**** THE RECORDS

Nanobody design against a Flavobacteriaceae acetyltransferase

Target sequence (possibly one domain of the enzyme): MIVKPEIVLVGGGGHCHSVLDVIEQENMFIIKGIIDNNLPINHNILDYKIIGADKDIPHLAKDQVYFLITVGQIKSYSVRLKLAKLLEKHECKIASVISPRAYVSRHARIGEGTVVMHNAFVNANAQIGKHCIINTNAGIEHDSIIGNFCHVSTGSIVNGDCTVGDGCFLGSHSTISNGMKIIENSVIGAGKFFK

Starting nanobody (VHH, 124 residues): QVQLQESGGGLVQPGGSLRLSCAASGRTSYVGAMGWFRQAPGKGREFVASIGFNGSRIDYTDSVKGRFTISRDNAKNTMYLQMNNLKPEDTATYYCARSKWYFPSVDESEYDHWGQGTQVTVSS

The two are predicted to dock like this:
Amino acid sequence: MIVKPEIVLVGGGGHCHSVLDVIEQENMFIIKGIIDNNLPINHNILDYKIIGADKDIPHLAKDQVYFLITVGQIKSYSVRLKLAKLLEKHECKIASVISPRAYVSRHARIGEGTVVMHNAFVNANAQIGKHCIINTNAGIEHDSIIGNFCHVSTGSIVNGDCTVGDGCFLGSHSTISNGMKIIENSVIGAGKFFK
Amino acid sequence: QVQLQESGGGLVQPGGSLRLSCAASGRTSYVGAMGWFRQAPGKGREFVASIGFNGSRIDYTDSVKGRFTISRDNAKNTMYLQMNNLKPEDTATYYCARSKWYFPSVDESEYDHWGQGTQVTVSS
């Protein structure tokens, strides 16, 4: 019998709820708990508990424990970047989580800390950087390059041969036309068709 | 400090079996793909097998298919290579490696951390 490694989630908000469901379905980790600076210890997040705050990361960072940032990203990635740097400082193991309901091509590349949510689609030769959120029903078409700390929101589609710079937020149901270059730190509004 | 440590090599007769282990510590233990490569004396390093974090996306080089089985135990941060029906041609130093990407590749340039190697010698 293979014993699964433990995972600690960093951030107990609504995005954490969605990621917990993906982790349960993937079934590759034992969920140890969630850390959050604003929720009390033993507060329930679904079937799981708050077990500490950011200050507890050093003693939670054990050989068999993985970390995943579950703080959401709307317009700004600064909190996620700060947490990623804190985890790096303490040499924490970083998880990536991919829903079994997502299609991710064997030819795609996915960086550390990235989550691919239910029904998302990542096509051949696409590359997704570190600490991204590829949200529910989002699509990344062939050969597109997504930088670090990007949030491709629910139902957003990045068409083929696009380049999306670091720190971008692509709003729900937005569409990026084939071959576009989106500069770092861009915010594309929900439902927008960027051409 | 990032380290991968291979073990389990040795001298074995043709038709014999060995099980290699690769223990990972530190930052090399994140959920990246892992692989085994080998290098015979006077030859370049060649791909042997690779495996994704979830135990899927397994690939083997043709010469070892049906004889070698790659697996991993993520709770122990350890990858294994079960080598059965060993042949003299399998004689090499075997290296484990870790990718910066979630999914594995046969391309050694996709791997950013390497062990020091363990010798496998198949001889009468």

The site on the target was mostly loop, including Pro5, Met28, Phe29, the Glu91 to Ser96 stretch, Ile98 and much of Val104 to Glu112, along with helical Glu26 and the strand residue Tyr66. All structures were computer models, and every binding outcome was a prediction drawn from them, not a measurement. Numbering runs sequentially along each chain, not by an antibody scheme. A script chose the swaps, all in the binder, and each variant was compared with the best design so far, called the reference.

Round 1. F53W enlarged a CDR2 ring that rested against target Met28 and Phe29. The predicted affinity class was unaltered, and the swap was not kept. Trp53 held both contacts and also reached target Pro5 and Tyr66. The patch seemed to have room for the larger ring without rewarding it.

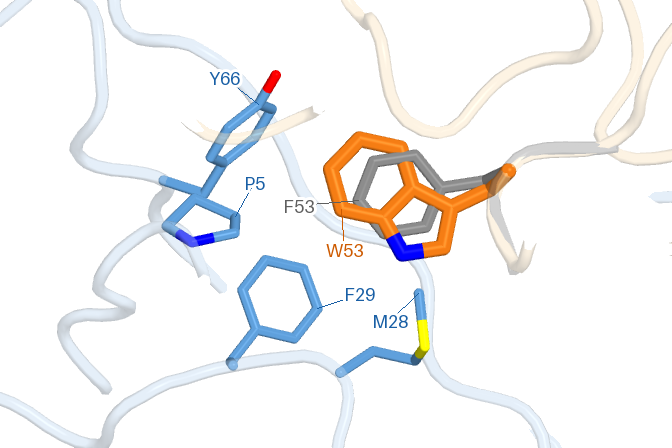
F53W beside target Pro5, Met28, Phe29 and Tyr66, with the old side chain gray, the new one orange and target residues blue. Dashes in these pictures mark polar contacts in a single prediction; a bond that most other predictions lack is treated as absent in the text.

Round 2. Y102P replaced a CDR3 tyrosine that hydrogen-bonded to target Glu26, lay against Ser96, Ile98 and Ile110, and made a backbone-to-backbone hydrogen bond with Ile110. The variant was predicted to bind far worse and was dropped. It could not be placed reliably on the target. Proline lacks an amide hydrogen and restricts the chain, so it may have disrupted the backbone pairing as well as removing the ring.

********

EXERCISE
Wherever the string "residues" appears in a line of the records, copy that line.

ANSWER SPACE
Starting nanobody (VHH, 124 residues): QVQLQESGGGLVQPGGSLRLSCAASGRTSYVGAMGWFRQAPGKGREFVASIGFNGSRIDYTDSVKGRFTISRDNAKNTMYLQMNNLKPEDTATYYCARSKWYFPSVDESEYDHWGQGTQVTVSS
F53W beside target Pro5, Met28, Phe29 and Tyr66, with the old side chain gray, the new one orange and target residues blue. Dashes in these pictures mark polar contacts in a single prediction; a bond that most other predictions lack is treated as absent in the text.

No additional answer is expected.